Rostnikov nodded in understanding.
"I sleep a great deal here even when I'm not tired," said Rostnikov as they came to the stairway and stepped out of the way to allow a pair of well-dressed, very young men to move past them.
"Some of it's the air," explained Vostov. "Some of it is letting down from the pressures."
"Georgi Vasilievich, I am sure, did many things of which he should not have been very proud. He leaves no one and nothing behind him, Ivan. He will be easy to forget. Too easy. Someone murdered him and did not try very hard to hide it.
Someone murdered him and thought no one would care. And, Comrade Ivan Vostov, this offends me."
They reached the bottom of the stairs.
"I'll order the autopsy," said Vostov, following his own deep sigh.
The right corner of Rostnikov's mouth moved into a slightly lopsided smile, and he reached out to give the doctor an encouraging squeeze of the right arm, being careful not to cause even the slightest pain.
THREE
The grinning man with bad teeth standing in Yon Mandelstem's shower was a plainclothes policeman named Arkady Zelach, known to the other inspectors on the fourth floor of Petrovka as Zelach the Slouch.
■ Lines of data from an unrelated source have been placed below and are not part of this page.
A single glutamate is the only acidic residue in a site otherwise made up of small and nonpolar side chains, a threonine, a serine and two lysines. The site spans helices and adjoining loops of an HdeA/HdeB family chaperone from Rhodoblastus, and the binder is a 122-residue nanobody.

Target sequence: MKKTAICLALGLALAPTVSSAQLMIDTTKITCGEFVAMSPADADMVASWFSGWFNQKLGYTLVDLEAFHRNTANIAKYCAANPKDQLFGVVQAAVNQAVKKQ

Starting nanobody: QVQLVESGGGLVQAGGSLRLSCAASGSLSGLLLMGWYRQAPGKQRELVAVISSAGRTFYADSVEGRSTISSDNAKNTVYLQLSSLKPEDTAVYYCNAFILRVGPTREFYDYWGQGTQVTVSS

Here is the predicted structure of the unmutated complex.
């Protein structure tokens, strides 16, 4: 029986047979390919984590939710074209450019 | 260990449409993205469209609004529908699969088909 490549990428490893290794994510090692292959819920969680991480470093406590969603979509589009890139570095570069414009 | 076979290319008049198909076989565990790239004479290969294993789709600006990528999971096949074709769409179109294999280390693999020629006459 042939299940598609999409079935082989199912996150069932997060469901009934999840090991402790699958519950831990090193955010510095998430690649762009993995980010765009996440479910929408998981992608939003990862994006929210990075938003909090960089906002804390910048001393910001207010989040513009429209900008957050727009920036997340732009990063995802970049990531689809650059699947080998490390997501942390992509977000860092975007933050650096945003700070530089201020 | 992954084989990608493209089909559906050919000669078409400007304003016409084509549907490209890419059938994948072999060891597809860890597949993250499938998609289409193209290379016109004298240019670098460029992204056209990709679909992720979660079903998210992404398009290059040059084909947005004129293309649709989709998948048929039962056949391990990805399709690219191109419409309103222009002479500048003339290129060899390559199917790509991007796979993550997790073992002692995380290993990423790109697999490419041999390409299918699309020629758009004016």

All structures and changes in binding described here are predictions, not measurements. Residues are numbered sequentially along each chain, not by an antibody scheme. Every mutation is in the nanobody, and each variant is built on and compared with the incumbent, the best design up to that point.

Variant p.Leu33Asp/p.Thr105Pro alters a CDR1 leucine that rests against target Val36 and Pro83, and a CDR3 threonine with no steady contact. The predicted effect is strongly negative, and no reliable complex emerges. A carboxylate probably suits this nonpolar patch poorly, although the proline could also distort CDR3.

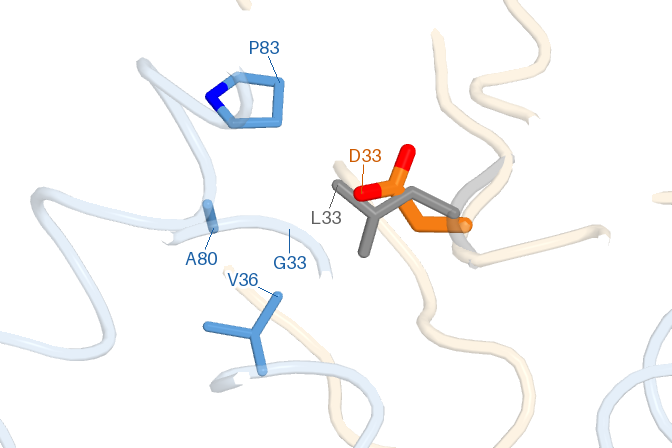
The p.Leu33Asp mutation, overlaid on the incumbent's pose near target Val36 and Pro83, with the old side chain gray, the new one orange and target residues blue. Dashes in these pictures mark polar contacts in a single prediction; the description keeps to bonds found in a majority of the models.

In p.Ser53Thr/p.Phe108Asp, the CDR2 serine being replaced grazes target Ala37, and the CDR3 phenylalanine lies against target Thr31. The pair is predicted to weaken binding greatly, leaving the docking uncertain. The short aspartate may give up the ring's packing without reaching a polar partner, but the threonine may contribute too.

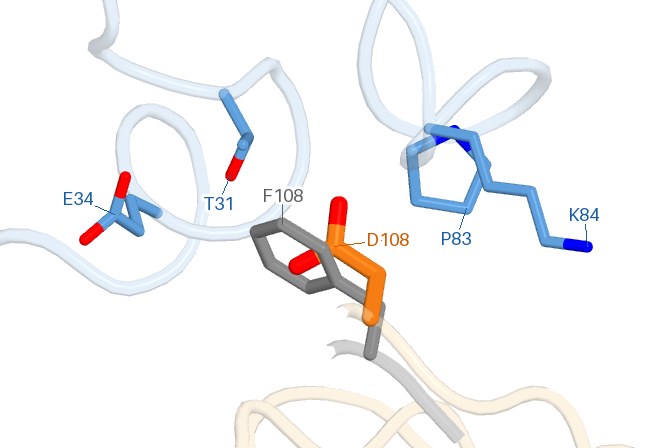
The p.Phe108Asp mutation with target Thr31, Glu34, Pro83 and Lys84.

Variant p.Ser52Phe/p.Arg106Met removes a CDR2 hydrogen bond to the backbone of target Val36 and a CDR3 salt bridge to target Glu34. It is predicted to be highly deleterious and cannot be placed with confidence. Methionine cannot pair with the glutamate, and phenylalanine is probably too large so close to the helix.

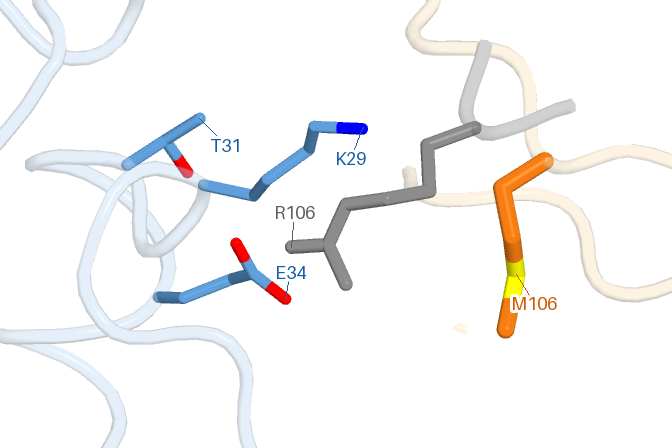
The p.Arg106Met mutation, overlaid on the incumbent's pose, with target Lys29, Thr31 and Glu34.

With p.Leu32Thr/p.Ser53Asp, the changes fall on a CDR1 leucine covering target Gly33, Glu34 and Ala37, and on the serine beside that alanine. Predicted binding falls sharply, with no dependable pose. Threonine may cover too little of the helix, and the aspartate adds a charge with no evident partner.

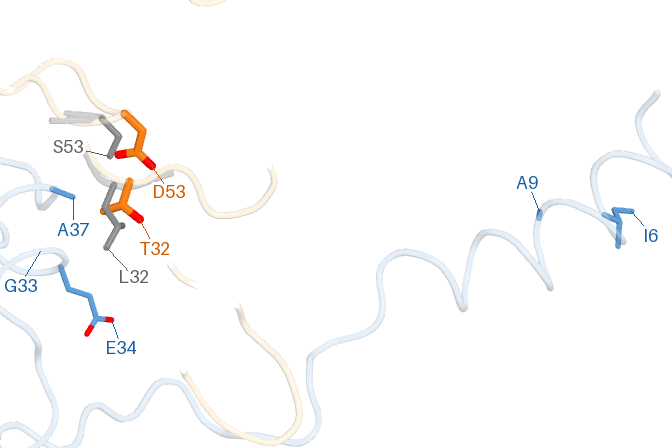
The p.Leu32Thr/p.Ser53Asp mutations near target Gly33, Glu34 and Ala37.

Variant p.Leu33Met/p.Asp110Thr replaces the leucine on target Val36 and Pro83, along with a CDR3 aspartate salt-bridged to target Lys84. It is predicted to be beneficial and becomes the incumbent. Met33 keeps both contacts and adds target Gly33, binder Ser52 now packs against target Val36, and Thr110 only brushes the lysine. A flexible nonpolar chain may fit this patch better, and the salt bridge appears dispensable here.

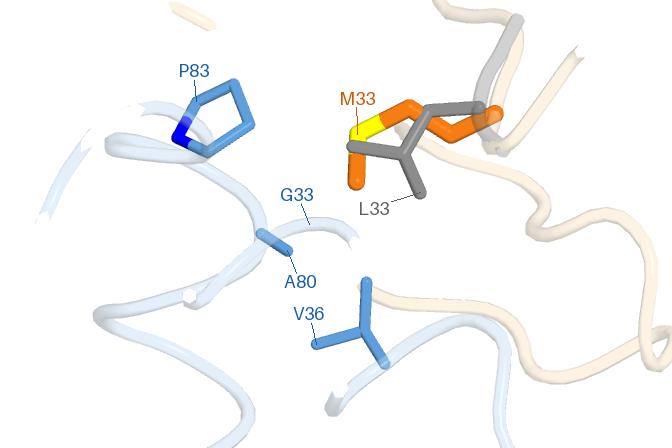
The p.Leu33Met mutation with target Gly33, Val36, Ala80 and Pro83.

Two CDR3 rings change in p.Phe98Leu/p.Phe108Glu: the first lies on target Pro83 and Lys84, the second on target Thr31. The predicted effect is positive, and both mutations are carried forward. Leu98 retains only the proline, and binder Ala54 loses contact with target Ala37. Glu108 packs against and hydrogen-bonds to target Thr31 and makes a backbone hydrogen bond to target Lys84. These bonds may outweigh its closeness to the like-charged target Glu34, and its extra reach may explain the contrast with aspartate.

Arkady Zelach was a hulking, out-of-shape man who lived with his mother in the same small apartment in which he had been born forty-one years earlier. He had become a policeman because his father had been a policeman. He had never considered doing anything else, nor had his parents. Since he had neither brains nor intuition, Zelach relied totally on the judgment of his superiors and his mother, which made him quite valuable to both. He was loyal to his mother, whom he understood perfectly, and to Porfiry Petrovich Rostnikov, whom he under-Stood not at all.
He grinned, not because he found the naked man in front of him, who was not really Yon Mandelstem, funny, but because it seemed the best face to wear when in doubt. People who didn't know him tended to think he was amused by something they had said or done. But that was only true of people who didn't know him.
' 'Why are you hiding in the shower?'' asked Sasha Tkach, motioning Zelach out.
Zelach moved to let Sasha reach in and turn on the shower.
"I didn't want anyone to know I was here," Zelach said while Sasha waited for the water to grow tepid enough to step under.
Tkach didn't bother to respond. He simply nodded and touched his face. He needed a shave.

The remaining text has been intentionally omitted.